Owen Zidar, a doctoral student in economics at the University of California, Berkeley, was previously a staff economist at the Council of Economic Advisers and, in 2008-9, an analyst at Bain Capital Ventures.
Payroll taxes and corporate income taxes accounted for an equal share of federal tax revenue in 1969. By 2009, payroll taxes generated more than six times as much revenue. We’ve become reliant on payroll taxes, and a goal of a tax overhaul should be to reform and reduce them, permanently.
First, some background. The share of federal tax revenues coming from payroll taxes has doubled since the 1970s, to about two-fifths of revenue. The payroll tax, underwriting social insurance programs, nearly surpassed the individual income tax as the single largest source of federal tax revenue in 2009.

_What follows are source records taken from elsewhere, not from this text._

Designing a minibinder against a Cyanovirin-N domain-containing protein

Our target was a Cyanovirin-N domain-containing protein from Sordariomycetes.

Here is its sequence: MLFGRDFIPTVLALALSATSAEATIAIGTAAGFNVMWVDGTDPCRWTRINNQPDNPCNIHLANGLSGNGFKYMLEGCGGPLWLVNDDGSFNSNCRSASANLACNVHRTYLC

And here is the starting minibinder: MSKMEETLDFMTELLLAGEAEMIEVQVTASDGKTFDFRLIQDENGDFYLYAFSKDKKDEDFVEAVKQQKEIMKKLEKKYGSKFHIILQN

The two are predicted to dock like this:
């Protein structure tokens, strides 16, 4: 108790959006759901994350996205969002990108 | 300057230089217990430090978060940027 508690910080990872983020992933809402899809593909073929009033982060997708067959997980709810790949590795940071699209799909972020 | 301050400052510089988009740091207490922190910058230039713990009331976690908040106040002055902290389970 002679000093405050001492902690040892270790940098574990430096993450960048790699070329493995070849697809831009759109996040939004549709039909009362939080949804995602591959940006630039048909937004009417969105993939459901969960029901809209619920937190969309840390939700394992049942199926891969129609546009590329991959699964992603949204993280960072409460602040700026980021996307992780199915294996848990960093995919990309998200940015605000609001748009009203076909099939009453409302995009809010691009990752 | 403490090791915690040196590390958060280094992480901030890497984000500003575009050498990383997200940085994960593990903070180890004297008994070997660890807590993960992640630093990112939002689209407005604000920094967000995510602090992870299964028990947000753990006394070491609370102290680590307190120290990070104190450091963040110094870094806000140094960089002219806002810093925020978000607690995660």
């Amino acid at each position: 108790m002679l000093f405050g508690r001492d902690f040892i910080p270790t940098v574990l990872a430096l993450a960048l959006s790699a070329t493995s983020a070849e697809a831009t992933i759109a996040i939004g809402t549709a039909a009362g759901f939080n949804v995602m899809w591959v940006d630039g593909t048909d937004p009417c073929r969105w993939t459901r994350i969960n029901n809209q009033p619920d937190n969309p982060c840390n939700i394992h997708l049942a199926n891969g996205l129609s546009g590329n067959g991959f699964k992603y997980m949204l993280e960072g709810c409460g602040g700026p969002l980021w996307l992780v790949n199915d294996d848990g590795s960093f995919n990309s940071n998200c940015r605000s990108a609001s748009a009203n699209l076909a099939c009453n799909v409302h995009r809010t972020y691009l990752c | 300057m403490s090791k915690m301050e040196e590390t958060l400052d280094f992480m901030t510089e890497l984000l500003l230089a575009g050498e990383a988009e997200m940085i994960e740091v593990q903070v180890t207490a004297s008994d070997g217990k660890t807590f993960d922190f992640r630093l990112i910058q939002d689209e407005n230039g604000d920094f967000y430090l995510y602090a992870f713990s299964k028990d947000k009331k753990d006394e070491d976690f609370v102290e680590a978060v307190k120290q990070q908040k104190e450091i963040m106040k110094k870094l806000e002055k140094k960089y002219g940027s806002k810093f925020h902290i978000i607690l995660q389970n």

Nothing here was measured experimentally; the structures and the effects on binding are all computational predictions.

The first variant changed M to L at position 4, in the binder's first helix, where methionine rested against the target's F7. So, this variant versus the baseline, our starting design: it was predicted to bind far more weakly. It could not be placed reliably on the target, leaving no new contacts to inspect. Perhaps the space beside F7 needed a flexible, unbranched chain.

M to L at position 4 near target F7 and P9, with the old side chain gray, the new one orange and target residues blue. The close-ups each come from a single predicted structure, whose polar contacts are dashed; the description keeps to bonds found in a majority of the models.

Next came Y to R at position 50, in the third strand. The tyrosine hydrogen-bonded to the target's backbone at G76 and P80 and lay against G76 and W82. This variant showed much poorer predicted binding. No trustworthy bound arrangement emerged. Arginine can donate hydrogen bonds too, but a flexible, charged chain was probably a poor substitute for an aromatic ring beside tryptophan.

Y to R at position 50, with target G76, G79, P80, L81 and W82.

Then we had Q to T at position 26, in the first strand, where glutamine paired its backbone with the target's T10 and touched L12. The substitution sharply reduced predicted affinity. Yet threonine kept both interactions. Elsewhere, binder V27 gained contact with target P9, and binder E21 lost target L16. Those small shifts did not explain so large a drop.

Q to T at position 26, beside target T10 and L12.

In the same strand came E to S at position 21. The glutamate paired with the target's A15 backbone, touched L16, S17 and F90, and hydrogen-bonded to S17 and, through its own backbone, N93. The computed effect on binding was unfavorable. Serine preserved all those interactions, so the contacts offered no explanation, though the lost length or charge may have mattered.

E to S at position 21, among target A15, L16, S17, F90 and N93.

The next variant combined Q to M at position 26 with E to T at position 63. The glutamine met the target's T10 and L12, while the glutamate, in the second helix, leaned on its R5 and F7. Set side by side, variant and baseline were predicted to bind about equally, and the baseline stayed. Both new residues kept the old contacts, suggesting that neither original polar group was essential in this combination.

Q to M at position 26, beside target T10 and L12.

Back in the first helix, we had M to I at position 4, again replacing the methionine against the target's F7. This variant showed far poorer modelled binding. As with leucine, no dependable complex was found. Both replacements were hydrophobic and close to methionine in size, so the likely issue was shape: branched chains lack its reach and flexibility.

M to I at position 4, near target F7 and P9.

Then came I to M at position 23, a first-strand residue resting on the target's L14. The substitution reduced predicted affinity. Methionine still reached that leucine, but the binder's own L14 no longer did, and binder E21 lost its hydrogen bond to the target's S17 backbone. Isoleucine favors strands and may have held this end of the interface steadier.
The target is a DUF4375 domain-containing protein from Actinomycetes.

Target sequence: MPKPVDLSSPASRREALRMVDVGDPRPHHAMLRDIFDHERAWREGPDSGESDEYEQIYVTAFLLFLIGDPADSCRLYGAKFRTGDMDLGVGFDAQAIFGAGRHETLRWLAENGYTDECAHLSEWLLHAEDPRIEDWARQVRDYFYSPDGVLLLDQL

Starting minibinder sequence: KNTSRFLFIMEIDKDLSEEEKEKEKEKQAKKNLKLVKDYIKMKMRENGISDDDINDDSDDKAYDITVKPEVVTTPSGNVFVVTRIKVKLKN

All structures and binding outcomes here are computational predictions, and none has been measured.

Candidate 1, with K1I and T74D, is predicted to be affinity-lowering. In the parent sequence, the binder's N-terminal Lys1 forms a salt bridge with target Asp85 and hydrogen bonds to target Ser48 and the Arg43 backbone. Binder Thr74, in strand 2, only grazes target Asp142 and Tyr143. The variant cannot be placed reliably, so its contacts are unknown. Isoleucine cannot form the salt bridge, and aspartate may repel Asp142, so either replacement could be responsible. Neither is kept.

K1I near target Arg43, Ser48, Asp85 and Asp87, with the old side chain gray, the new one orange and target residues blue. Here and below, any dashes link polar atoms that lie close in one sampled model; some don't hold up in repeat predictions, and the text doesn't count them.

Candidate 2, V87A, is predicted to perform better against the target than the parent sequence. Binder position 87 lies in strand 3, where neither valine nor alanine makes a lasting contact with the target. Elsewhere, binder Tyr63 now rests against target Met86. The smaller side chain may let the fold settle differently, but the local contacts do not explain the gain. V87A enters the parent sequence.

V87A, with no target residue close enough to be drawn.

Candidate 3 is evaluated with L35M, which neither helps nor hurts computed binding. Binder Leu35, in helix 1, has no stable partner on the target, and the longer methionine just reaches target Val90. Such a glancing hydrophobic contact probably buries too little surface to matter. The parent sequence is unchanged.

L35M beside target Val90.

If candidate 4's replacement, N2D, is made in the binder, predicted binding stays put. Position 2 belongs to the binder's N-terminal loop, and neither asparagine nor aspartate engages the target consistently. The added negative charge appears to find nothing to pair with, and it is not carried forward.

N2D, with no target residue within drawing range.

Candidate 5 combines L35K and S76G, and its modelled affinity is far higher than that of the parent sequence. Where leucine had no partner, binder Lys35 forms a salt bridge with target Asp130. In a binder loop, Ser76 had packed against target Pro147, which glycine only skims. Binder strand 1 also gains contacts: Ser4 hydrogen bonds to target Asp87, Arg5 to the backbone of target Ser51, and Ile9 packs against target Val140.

Source: Office of Management and Budget Historical Table 2.2
Since payroll taxes finance Social Security and part of Medicare, cost growth in these programs pressures policy makers to raise those taxes. In particular, pressure from the Social Security disability insurance program and Medicare Part A has been intensifying.
The number of disability recipients has increased nearly sixfold since 1970. Disability outlays exceeded revenues by roughly $34 billion in 2011. And costs are likely to continue growing because shrinking labor market opportunities for noncollege-educated workers are likely to continue well past this recession. The Congressional Budget Office’s long-run projections for the program support this conclusion.
Pressure on the payroll tax from Medicare Part A is even worse. Health cost growth has steadily outpaced inflation, and the pattern shows no sign of abating. Fundamental economic forces – such as Baumol’s cost disease, which describes the phenomenon of rising costs in industries less conducive to automation – will most likely continue to increase health care costs steadily.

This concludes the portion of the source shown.